緊急事態が発生あるいは発生する恐れがある場合,あわてず,平静を保ち,テレビ,ラジオ,インターネット等あらゆる手段を活用して,正確な情報の収集に努めましょう。この際,流言飛語にまどわされたり,群衆心理に巻き込まれることがないよう注意する必要があります。

(2)国外への退避

イ 事態が悪化し,各自や会社等の判断により,あるいは,大使館の勧奨により帰国,もしくは第3国に退避する場合,その旨を大使館に連絡しましょう。大使館への通報が困難な場合には,日本の外務省(代表電話:0081-3-3580-3311)へ連絡しましょう。

ロ 大使館が「退避勧告」を出した場合,一般商業便が運航している間はそれを利用して可能な限り早急に国外に退避しましょう。臨時便やチャーター便が手配される場合には,大使館の指示に従いましょう。

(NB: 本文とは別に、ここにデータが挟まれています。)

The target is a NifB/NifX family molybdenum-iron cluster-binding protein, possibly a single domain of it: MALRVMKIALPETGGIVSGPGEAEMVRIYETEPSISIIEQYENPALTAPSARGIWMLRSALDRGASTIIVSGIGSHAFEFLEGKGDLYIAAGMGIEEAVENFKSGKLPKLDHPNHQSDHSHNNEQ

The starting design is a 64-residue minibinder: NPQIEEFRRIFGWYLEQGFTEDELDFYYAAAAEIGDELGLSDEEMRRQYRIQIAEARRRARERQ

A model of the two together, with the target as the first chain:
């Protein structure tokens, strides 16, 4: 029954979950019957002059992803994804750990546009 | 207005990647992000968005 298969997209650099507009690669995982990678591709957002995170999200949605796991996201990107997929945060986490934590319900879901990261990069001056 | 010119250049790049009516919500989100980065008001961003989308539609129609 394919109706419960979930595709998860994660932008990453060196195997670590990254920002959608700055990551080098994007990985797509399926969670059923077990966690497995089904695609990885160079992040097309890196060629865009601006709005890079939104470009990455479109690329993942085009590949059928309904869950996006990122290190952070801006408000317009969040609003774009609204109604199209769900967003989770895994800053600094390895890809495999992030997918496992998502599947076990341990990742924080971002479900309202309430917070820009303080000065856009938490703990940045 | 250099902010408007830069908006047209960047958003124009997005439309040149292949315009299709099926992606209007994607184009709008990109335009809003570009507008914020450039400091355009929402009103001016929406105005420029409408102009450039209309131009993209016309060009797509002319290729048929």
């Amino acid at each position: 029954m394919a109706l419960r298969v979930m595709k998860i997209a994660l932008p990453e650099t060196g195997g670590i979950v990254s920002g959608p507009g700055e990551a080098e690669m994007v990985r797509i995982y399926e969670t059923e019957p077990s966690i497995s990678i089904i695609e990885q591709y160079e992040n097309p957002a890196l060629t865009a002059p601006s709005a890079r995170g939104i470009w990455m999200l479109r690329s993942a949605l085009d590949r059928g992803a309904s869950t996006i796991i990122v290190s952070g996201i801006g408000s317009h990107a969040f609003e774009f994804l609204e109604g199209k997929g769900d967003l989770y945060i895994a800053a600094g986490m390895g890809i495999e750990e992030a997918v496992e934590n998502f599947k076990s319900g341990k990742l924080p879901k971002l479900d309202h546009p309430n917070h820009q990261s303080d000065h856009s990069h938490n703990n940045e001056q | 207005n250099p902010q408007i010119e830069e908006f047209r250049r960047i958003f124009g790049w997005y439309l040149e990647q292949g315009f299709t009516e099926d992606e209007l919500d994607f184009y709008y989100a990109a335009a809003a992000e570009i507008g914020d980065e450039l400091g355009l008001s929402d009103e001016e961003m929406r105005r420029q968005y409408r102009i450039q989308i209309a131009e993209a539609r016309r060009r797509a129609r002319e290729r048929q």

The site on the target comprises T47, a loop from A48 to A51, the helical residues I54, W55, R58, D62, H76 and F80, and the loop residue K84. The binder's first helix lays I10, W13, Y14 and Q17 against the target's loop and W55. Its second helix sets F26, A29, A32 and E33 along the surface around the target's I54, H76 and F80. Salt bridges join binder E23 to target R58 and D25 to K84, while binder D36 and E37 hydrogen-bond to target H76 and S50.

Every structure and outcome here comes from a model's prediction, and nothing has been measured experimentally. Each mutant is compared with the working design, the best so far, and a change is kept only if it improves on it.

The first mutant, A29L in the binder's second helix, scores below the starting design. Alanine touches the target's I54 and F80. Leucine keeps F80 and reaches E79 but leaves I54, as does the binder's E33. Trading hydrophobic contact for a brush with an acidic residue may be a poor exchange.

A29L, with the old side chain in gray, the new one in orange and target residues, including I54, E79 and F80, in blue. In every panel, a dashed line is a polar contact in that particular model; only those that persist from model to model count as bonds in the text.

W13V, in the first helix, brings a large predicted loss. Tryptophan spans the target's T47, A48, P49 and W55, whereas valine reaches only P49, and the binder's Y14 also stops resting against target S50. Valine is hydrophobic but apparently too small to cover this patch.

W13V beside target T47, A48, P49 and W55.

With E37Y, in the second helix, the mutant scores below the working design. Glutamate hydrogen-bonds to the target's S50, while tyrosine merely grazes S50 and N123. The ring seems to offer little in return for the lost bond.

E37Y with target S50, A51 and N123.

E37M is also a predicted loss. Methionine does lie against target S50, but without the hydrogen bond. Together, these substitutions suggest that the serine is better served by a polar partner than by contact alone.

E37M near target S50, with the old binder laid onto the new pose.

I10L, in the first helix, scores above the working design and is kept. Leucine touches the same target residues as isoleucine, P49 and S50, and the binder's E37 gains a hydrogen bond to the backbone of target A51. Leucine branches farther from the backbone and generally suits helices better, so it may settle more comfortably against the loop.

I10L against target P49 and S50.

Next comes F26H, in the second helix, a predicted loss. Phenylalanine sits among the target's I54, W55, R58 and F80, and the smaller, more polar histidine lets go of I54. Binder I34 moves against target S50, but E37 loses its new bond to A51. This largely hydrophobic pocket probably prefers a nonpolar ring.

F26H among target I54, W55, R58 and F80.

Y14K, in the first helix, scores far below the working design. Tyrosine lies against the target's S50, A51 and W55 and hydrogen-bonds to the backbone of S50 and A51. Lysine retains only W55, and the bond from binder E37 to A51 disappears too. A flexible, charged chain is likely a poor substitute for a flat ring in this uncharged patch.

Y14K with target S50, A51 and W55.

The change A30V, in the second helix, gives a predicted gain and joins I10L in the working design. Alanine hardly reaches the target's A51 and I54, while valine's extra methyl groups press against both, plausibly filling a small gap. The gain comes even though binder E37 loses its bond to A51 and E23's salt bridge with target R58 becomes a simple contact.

ハ 大使館より退避あるいは避難指示が出た場合,緊急避難先を指定することがありますので,その場合は大使館の指示に従いましょう。

Ⅳ 結語

2004年のEU加盟以降,減少傾向にあった犯罪発生件数は,2009年から2011年まで3年連続で前年を上回り,ポーランドの治安情勢は先行き不透明な状況にあります。こうした中,我々がこの国に不慣れな“日本人”である以上,犯罪者には“容易な標的”として認識され続けることでしょう。

まして,“ニッポン人”は世界でもカネ持ちとみられています。同じ程度の防犯対策を施していても,ポーランド人と日本人ではどちらが狙われやすいでしょうか?

大事なことは,“ソフト”と“ハード”です。

“ソフト”とは,我々自身の意識であり,“ハード”とは,警報装置や鍵などの防犯装置のことです。どちらが欠けても機能しません。

これを御覧になった方には,「何をおおげさな」と思われるかもしれません。そうかもしれませんが,犯罪とは“偶然と必然の混合物”です。今まで運が良かっただけなのかもしれません。

この「安全の手引き」をお読みになり,“必然”を下げるよう,防犯を再考していただければ幸いです。